● Task objective
Every line holding the string "overlaid" is to be copied from the entries below.

** Exercise material follows **

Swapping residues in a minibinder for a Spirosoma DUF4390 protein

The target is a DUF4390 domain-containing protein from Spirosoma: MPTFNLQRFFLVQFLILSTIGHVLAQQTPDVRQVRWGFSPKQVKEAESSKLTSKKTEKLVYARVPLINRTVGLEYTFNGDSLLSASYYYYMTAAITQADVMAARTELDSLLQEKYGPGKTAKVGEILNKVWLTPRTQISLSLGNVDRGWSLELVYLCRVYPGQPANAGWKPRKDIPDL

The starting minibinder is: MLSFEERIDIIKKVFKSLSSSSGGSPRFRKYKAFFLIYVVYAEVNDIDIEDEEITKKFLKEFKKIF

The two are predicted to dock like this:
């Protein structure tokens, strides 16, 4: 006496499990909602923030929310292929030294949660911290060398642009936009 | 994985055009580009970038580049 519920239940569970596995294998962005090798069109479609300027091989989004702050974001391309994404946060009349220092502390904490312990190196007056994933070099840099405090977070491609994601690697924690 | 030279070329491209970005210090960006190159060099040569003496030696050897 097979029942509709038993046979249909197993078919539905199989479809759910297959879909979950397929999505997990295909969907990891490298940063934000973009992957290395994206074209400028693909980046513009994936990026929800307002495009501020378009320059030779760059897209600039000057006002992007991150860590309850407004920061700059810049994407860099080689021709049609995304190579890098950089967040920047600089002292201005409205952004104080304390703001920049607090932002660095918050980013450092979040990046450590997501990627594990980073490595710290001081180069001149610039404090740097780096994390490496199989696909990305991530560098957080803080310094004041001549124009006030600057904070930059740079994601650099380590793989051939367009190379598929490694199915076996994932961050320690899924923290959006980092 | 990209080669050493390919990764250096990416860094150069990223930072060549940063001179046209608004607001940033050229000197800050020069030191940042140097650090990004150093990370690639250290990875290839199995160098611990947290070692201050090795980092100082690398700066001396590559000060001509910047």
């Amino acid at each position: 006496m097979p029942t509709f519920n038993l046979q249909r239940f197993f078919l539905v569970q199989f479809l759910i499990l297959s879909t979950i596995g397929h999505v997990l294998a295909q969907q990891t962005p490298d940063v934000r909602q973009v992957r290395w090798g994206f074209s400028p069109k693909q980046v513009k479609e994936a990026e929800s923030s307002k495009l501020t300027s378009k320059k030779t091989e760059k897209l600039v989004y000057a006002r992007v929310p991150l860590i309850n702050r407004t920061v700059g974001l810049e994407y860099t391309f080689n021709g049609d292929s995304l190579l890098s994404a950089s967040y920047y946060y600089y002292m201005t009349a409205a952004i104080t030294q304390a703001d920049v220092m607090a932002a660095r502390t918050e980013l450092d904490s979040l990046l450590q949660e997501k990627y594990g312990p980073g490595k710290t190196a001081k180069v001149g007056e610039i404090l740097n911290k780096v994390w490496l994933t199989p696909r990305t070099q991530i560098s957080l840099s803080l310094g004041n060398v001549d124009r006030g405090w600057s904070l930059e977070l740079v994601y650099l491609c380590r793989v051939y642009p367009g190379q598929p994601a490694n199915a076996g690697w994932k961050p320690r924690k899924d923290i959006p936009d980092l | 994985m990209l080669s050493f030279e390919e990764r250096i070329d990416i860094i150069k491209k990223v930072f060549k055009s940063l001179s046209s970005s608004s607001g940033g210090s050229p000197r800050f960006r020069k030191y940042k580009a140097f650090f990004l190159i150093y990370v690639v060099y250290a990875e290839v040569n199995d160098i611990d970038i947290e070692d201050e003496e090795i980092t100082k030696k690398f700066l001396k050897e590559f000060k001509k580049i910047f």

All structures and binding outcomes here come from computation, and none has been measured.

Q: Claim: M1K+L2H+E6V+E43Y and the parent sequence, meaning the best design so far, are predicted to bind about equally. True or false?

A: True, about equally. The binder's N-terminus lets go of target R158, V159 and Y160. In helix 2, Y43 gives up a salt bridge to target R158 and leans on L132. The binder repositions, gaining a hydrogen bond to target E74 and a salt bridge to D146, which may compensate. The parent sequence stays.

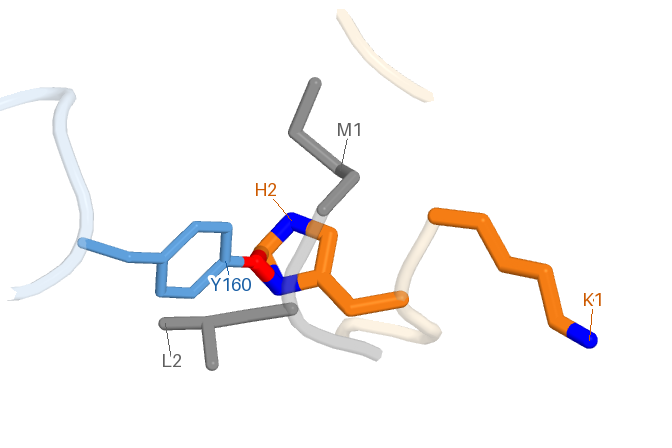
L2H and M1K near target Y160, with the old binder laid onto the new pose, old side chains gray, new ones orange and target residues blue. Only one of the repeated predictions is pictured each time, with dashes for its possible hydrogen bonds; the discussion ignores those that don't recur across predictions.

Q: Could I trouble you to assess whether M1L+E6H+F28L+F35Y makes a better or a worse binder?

** End of Exercise material **
** Exercise material follows **

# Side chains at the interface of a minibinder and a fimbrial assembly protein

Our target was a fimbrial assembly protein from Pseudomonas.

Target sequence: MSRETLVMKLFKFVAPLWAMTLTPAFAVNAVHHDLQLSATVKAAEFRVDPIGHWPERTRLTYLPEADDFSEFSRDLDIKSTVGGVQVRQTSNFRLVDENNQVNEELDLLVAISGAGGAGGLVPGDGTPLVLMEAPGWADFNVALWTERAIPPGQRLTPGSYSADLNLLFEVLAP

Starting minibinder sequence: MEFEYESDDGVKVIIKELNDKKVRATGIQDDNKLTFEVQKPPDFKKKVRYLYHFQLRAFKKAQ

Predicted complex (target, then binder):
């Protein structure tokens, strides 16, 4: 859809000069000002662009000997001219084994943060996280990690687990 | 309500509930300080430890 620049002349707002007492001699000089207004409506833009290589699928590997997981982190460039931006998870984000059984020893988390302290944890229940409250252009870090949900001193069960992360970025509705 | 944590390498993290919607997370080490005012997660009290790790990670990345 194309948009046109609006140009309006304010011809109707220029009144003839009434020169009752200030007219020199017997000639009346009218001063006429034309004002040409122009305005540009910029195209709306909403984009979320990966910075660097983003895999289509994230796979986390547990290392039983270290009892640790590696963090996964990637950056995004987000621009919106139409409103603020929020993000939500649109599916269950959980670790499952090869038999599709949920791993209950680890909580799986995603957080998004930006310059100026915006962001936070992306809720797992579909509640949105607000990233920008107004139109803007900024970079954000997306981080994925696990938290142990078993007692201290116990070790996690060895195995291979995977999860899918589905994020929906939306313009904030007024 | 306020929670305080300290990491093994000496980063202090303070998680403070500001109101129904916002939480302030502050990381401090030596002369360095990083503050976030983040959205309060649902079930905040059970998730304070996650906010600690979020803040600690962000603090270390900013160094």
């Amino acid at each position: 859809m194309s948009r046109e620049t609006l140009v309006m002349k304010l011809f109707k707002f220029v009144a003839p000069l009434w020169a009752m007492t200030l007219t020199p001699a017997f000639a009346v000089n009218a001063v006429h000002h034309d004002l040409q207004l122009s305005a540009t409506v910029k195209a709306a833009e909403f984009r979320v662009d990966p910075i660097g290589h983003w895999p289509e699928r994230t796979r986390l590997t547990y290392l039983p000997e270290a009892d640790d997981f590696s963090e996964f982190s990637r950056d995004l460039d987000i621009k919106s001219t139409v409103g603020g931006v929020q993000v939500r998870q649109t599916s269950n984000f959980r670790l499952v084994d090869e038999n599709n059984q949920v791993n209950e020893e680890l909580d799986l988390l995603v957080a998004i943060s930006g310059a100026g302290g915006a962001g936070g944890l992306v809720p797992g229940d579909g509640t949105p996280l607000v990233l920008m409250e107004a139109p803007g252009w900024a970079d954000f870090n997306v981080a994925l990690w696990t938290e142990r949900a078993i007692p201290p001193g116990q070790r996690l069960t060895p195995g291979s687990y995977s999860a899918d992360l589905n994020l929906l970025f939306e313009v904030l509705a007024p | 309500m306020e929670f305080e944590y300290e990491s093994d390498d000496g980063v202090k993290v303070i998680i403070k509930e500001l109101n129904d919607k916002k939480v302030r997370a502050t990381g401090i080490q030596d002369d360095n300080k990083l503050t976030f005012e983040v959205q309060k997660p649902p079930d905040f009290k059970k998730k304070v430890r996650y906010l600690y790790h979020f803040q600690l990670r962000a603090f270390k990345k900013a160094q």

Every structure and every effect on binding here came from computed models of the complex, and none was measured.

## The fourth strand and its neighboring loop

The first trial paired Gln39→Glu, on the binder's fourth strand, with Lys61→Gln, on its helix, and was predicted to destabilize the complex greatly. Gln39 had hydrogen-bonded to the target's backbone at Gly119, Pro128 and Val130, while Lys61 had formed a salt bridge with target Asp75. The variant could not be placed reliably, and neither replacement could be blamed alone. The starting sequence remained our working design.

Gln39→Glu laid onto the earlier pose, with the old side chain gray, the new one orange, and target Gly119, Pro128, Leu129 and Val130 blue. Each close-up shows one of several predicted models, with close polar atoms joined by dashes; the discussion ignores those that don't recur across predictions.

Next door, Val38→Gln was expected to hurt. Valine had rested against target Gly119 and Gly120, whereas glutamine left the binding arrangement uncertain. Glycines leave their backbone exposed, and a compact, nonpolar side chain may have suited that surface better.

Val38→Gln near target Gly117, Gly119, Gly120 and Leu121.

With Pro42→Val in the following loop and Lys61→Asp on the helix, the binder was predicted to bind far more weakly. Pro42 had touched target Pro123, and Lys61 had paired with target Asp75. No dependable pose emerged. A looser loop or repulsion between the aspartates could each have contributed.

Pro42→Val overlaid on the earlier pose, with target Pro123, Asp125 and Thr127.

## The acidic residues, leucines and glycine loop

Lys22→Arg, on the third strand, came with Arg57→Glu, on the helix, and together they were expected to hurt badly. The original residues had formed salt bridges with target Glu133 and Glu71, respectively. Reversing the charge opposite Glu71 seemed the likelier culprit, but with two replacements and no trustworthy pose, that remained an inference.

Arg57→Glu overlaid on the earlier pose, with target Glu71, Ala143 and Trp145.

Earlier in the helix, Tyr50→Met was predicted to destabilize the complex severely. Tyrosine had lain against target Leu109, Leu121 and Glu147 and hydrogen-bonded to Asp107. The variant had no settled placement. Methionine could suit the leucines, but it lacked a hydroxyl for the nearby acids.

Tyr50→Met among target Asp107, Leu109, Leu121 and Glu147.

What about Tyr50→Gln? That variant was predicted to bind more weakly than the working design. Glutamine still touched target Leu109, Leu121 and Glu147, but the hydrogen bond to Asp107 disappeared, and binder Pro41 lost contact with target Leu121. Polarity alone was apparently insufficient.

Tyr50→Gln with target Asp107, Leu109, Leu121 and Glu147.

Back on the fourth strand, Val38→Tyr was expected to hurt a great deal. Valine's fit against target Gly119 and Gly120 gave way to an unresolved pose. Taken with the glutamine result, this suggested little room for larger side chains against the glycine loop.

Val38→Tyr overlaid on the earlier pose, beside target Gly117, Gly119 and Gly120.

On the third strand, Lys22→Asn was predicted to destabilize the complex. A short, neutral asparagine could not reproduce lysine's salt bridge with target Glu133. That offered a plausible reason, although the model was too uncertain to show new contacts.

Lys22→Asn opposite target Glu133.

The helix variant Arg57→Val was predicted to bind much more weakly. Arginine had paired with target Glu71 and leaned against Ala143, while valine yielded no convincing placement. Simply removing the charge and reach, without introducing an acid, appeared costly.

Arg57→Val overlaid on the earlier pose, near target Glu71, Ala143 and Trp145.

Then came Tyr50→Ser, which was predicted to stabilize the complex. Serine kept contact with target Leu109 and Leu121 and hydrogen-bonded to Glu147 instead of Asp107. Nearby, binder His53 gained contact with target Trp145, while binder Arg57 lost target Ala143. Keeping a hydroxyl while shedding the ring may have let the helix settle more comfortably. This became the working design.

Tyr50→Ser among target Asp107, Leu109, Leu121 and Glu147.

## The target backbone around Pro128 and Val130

** End of Exercise material **

● Exercise response
Pro42→Val overlaid on the earlier pose, with target Pro123, Asp125 and Thr127.
Arg57→Glu overlaid on the earlier pose, with target Glu71, Ala143 and Trp145.
Val38→Tyr overlaid on the earlier pose, beside target Gly117, Gly119 and Gly120.
Arg57→Val overlaid on the earlier pose, near target Glu71, Ala143 and Trp145.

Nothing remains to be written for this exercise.